=== Activity ===
With the pictures left out, write out exactly the lines of the listing below that run from the line with "User: Does Q21→L make this a weaker binder?" through the line with "User: Does I10→F/L11→F/A23→E/E64→W".

- Opening Delimiter -

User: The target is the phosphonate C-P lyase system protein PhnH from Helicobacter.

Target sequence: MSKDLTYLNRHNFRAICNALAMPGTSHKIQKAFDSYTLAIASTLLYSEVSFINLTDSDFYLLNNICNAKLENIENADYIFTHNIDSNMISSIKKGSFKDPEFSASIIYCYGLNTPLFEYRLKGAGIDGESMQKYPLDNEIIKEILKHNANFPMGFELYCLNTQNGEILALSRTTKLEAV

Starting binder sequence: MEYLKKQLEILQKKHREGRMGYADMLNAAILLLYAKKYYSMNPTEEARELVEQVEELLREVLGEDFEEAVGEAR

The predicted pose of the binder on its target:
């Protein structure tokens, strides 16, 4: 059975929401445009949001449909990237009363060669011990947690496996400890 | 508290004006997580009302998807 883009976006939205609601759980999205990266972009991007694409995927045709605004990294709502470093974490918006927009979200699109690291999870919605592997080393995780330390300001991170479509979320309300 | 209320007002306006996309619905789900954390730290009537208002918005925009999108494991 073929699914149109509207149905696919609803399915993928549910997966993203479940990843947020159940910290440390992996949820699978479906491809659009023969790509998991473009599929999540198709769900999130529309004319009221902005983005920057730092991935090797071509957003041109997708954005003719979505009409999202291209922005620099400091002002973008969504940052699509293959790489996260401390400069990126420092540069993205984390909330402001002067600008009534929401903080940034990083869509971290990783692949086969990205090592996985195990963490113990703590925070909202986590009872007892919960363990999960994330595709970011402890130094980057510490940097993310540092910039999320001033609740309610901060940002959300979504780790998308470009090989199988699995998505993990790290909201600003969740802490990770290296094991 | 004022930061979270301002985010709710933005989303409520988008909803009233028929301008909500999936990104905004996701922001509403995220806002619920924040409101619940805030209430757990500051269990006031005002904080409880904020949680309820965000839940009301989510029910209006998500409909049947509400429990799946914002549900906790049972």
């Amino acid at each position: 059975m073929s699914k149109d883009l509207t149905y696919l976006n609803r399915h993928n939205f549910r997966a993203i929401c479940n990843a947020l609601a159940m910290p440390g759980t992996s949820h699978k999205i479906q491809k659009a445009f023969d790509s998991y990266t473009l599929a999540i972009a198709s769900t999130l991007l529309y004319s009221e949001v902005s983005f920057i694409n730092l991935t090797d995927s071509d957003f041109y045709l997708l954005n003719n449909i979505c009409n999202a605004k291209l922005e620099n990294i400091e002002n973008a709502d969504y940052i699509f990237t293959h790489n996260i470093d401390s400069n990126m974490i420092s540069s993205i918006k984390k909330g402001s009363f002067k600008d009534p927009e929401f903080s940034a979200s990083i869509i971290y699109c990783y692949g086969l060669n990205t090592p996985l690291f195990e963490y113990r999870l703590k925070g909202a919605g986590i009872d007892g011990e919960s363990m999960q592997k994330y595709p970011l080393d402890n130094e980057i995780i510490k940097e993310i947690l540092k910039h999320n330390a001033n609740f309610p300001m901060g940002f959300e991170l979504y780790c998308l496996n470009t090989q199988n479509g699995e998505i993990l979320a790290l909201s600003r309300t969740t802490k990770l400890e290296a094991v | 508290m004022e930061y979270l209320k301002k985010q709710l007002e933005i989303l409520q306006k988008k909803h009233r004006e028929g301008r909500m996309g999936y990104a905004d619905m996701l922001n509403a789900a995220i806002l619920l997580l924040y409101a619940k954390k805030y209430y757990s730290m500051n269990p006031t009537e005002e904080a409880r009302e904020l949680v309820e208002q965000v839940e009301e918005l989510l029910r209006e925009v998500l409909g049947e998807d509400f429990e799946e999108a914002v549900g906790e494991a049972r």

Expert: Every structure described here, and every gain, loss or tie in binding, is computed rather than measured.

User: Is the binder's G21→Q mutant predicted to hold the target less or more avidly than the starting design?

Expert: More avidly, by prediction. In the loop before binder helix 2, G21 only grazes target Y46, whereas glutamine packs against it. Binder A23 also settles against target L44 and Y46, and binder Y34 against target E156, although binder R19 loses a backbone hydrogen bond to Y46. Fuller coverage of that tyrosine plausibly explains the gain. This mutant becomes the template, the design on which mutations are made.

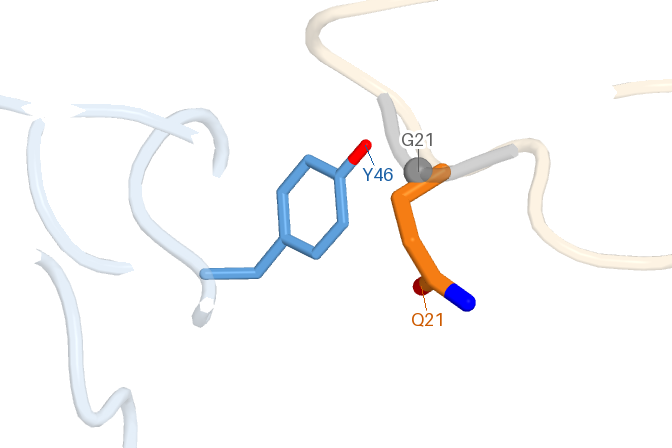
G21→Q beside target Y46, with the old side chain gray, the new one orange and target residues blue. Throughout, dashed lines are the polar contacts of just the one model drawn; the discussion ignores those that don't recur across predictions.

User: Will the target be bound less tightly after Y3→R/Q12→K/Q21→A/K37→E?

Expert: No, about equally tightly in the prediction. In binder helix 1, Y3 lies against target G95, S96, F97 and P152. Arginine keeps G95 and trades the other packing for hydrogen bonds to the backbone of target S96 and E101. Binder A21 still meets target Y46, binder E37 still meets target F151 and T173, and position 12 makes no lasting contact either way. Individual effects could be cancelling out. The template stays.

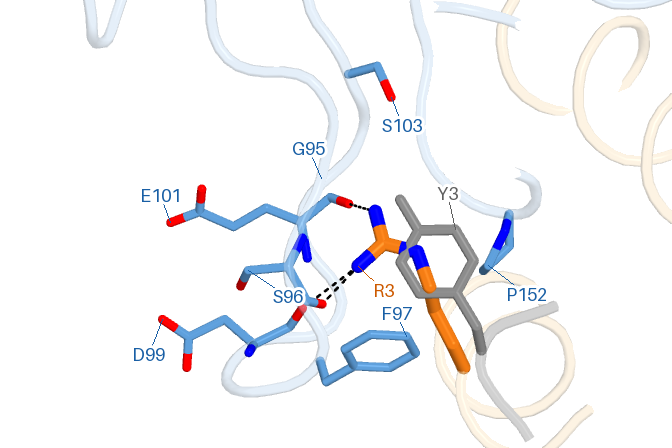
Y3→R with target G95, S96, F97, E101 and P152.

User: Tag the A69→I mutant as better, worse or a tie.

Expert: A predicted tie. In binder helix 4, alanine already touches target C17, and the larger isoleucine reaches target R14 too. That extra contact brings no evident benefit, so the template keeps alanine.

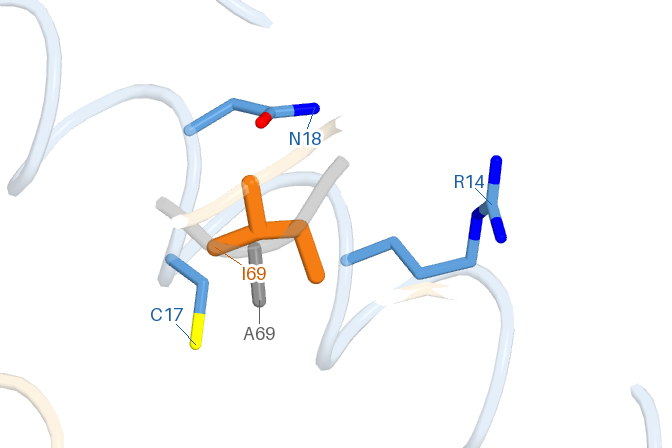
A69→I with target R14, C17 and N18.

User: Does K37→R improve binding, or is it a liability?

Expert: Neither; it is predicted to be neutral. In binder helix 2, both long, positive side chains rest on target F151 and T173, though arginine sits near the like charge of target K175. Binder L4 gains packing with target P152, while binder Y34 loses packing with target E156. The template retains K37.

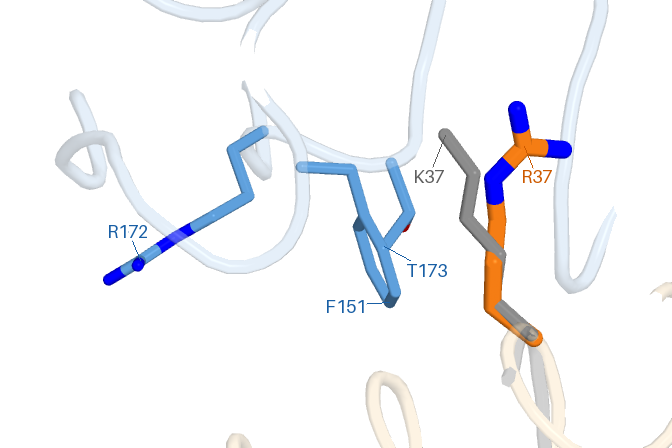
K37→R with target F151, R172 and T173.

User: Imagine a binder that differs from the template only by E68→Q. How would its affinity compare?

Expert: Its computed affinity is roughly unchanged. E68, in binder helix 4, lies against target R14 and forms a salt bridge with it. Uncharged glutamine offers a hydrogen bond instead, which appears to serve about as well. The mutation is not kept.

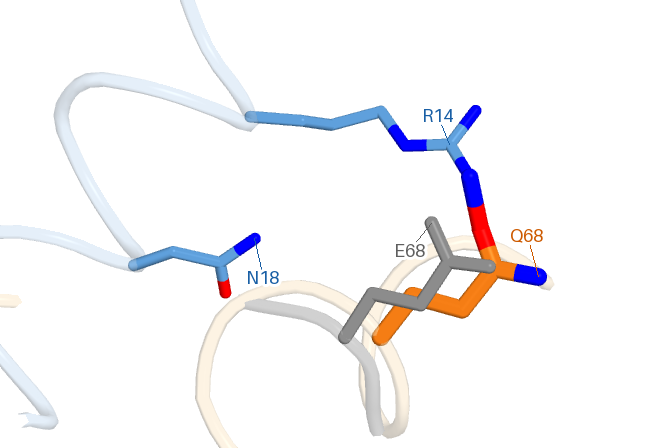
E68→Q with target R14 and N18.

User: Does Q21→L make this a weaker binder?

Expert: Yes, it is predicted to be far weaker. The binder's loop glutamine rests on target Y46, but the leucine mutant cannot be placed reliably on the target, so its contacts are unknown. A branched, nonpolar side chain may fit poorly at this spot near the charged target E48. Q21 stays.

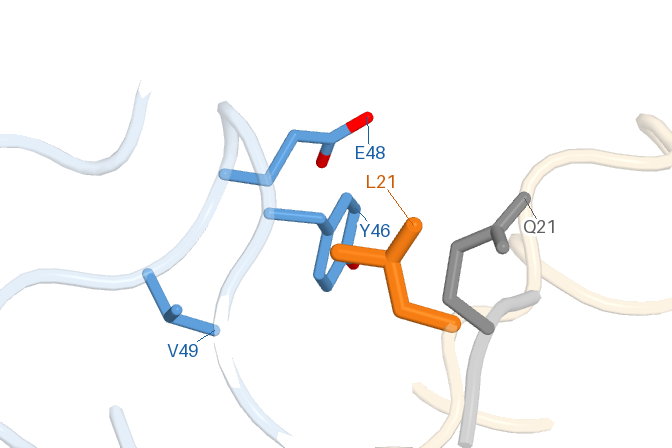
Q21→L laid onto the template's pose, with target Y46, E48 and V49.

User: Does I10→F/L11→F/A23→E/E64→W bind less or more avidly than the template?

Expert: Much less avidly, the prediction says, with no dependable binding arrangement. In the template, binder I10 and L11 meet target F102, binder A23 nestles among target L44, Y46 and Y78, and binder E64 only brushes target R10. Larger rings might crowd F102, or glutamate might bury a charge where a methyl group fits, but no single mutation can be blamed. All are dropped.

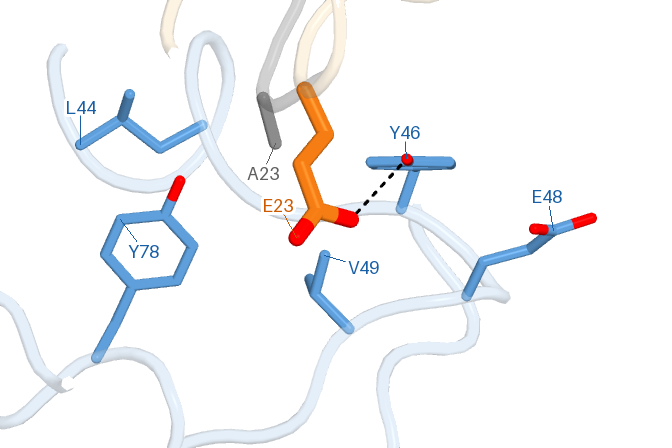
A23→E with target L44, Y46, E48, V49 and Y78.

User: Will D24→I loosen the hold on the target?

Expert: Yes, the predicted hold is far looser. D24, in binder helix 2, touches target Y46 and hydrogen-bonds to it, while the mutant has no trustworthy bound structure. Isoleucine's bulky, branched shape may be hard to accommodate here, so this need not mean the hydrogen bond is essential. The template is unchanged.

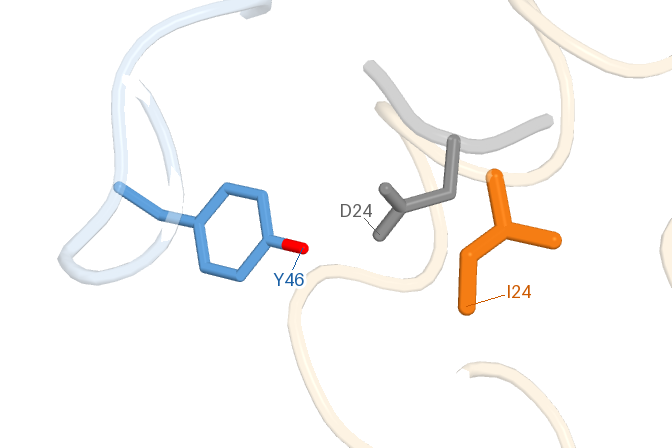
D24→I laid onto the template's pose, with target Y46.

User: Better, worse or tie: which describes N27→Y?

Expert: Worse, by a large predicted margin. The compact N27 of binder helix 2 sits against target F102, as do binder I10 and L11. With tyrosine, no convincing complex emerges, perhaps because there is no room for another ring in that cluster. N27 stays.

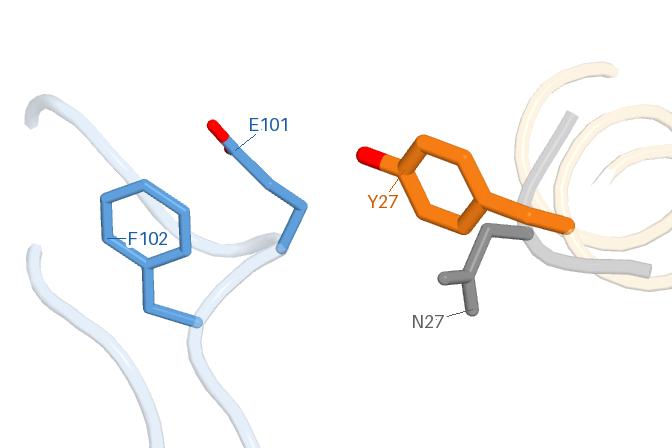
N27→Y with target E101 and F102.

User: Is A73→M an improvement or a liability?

- Closing Delimiter -

=== Response area ===
User: Does Q21→L make this a weaker binder?

Expert: Yes, it is predicted to be far weaker. The binder's loop glutamine rests on target Y46, but the leucine mutant cannot be placed reliably on the target, so its contacts are unknown. A branched, nonpolar side chain may fit poorly at this spot near the charged target E48. Q21 stays.

Q21→L laid onto the template's pose, with target Y46, E48 and V49.

User: Does I10→F/L11→F/A23→E/E64→W bind less or more avidly than the template?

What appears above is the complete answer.